Statoil reported that its Skrugard discovery provides renewed optimism for the whole Barents Sea region and reaffirms its long-term prospective of the Norwegian Continental Shelf.
Statoil now estimates that the Skrugard discovery in the Barents Sea to contain approximately 250 million boe recoverable resources, with a significant upside potential in the license. The Skrugard well has significantly improved Statoil's understanding of other prospects in the area.
Finding new discoveries and enhancing production from existing fields will be critical for Norway's future. In 2010, the nation recorded the largest decline worldwide in oil production in 2010, according to the BP Statistical Review of World Energy June 2011.

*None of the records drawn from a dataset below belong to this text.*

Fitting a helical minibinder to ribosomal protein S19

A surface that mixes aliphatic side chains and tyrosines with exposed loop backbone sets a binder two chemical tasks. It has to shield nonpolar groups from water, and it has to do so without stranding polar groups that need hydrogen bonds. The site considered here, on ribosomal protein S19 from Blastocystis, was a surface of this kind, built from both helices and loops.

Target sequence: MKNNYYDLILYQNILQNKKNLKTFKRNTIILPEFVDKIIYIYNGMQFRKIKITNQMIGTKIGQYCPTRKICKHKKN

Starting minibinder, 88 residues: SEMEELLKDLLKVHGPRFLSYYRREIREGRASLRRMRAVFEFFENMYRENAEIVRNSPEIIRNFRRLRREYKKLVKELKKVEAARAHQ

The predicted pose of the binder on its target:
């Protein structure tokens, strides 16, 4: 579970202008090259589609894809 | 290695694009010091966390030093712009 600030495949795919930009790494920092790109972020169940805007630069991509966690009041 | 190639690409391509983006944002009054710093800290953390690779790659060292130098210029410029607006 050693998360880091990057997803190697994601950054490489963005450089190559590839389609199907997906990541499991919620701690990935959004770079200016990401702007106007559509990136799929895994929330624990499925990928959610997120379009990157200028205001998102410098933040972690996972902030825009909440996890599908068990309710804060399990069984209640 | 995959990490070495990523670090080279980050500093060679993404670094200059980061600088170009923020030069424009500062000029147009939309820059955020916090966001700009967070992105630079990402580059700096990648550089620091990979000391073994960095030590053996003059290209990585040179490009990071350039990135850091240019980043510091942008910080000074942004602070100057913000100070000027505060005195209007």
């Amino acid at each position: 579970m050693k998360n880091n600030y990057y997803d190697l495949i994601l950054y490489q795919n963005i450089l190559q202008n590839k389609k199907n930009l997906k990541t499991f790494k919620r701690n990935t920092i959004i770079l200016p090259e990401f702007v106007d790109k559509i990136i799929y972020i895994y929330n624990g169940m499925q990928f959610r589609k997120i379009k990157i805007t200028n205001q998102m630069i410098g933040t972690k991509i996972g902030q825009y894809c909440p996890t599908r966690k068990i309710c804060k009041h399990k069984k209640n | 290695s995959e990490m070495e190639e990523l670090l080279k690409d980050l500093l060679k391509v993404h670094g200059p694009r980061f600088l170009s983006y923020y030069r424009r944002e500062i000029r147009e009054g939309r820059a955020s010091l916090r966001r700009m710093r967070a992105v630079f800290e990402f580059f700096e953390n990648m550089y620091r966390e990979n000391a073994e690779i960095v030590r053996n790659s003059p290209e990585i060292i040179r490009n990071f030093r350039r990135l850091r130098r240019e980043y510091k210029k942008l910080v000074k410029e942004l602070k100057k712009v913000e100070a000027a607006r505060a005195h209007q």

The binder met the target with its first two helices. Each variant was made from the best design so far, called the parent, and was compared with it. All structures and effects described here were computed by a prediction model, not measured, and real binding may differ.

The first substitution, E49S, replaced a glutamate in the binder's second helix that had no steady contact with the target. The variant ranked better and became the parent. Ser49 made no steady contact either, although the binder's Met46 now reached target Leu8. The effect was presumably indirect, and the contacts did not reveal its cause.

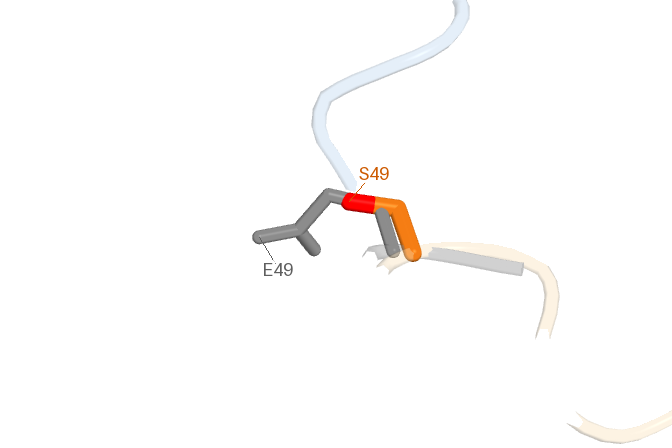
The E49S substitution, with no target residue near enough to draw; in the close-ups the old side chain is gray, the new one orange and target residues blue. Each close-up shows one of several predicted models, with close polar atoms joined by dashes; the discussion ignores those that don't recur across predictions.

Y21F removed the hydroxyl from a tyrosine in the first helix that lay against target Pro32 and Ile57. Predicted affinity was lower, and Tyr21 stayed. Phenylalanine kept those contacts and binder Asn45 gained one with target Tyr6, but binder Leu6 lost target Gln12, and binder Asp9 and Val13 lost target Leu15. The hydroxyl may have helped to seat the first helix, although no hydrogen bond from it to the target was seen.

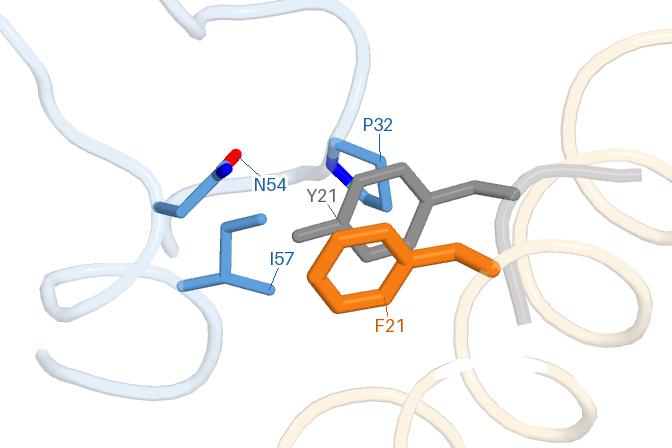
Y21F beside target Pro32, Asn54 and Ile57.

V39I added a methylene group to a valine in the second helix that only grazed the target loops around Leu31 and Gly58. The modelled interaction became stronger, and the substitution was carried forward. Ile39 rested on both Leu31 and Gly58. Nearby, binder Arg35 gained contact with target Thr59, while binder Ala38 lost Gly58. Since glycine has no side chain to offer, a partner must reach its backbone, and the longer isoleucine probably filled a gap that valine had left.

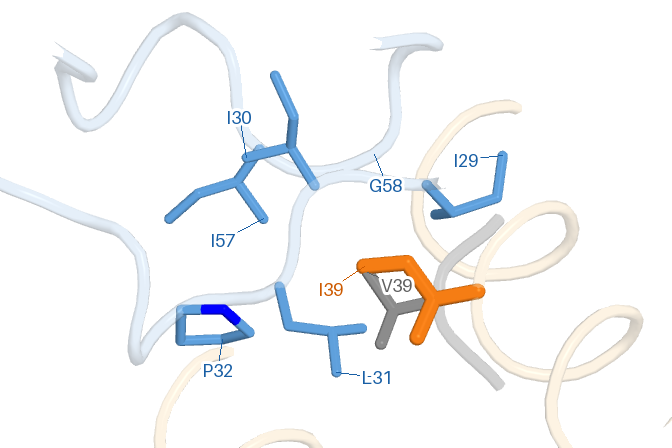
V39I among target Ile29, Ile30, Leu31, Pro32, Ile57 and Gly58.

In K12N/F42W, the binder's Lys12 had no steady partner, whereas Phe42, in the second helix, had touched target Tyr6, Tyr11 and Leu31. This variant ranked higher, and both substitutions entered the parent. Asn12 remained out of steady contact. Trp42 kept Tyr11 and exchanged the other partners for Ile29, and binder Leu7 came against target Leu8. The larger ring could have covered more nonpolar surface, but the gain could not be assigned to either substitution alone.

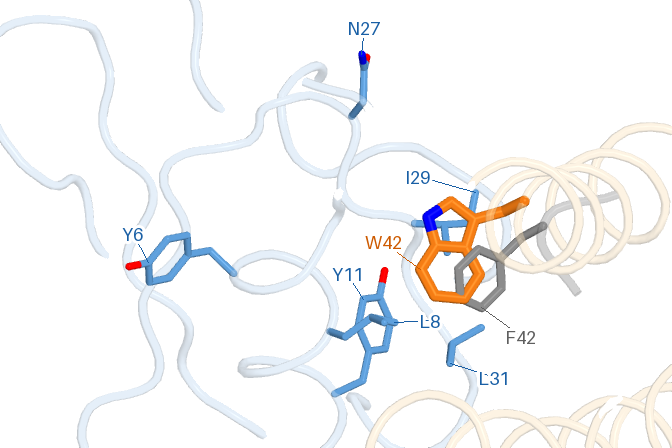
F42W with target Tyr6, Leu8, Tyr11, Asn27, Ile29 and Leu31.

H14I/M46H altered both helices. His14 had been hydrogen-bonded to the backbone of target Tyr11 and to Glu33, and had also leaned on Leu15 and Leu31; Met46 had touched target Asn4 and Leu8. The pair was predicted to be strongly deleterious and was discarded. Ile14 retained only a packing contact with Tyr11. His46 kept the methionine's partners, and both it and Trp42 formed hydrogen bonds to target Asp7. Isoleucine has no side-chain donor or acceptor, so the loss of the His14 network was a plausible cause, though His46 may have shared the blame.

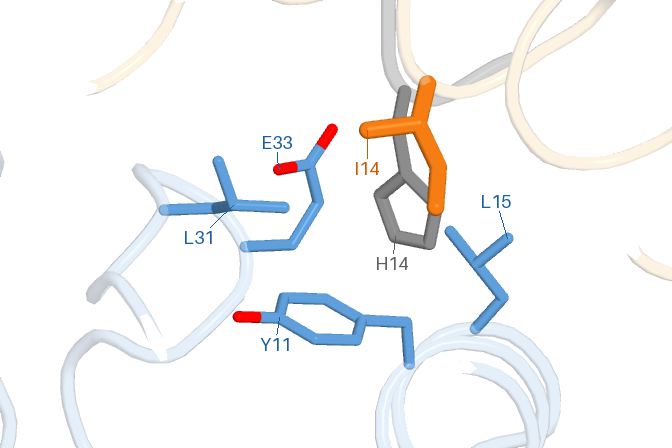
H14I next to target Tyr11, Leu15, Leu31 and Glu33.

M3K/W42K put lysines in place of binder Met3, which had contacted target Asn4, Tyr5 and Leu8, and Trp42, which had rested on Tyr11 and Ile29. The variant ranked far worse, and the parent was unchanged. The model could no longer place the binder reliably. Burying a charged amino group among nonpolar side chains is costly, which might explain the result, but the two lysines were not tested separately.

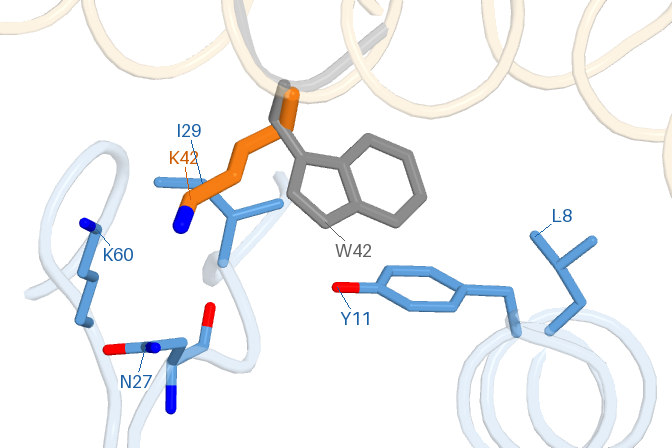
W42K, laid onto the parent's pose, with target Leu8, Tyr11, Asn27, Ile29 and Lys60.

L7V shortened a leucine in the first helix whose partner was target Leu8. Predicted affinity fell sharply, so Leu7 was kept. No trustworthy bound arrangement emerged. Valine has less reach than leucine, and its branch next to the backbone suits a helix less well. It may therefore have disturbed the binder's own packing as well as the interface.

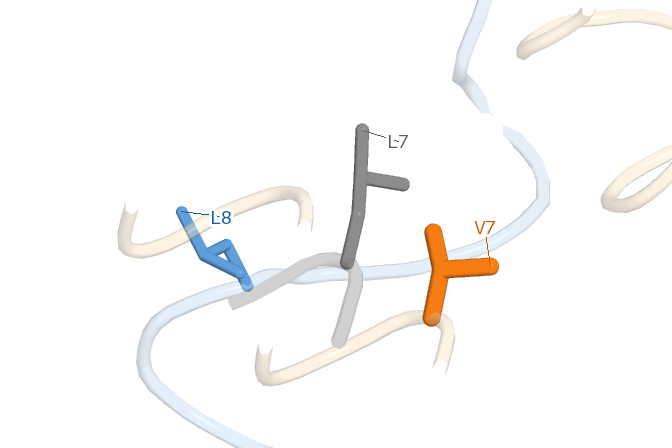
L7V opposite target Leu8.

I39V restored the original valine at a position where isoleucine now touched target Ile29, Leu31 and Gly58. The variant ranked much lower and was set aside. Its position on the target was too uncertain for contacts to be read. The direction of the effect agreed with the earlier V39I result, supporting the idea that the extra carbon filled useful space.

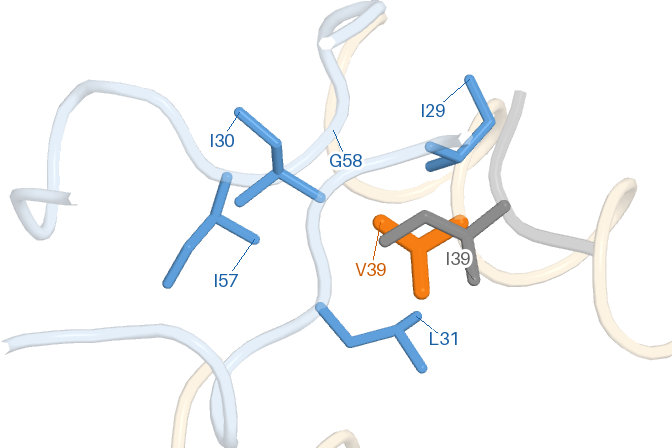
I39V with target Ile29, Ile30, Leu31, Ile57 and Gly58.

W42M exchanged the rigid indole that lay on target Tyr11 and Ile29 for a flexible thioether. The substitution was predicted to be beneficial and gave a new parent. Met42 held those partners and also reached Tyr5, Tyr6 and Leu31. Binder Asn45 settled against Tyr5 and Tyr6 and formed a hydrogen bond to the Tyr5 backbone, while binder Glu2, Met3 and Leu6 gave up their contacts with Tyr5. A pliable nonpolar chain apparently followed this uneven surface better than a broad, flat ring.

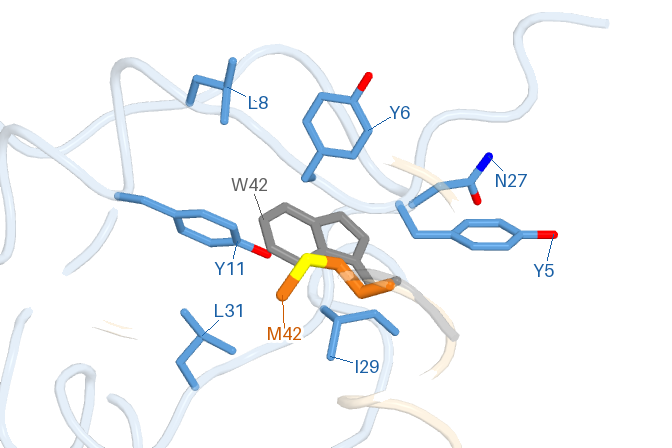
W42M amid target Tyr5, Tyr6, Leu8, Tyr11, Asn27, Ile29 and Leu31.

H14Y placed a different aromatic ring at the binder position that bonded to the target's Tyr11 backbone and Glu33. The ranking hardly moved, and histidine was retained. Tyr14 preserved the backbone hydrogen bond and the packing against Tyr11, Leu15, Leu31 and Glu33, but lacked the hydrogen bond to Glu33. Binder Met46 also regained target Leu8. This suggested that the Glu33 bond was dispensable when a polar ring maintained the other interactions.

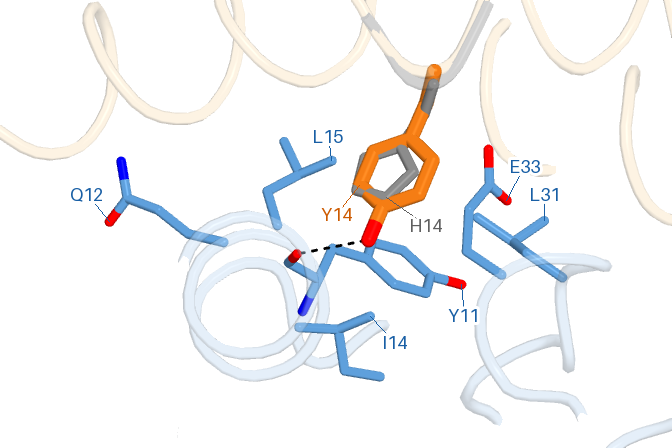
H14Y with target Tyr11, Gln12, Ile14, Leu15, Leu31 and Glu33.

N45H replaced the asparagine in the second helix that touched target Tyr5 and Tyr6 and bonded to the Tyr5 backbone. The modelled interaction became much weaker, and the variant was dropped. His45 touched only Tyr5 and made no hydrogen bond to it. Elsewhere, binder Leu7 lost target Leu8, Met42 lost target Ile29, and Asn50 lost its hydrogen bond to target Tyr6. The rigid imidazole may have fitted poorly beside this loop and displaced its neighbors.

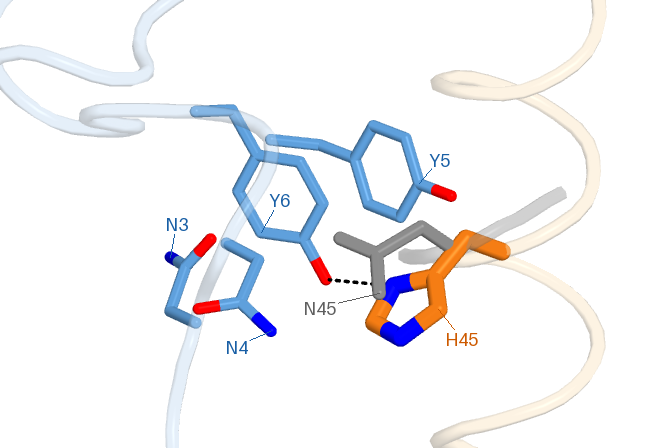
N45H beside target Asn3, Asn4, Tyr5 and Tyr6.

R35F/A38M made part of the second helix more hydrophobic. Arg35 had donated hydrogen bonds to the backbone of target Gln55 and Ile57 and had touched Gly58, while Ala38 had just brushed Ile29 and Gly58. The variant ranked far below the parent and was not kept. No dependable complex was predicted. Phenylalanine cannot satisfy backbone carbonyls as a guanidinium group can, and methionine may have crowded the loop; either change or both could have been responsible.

BP reports that Norway had 3.3 million b/d of oil production in 2000; at the end of 2010, the country had 2.1 million b/d. Norway had estimated proved oil reserves of 11.4 thousand million barrels at the end of 2000; at the end of 2010, the country had 6.7 thousand million barrels.
Oil production in non-OPEC countries in 2010 grew by 860,000 b/d, or 1.8 percent, the largest increase since 2002, according to the review. Growth was led by China, which recorded its largest production increase ever, the U.S., and Russia, while continued declines in Norway and the UK partly offset growth elsewhere.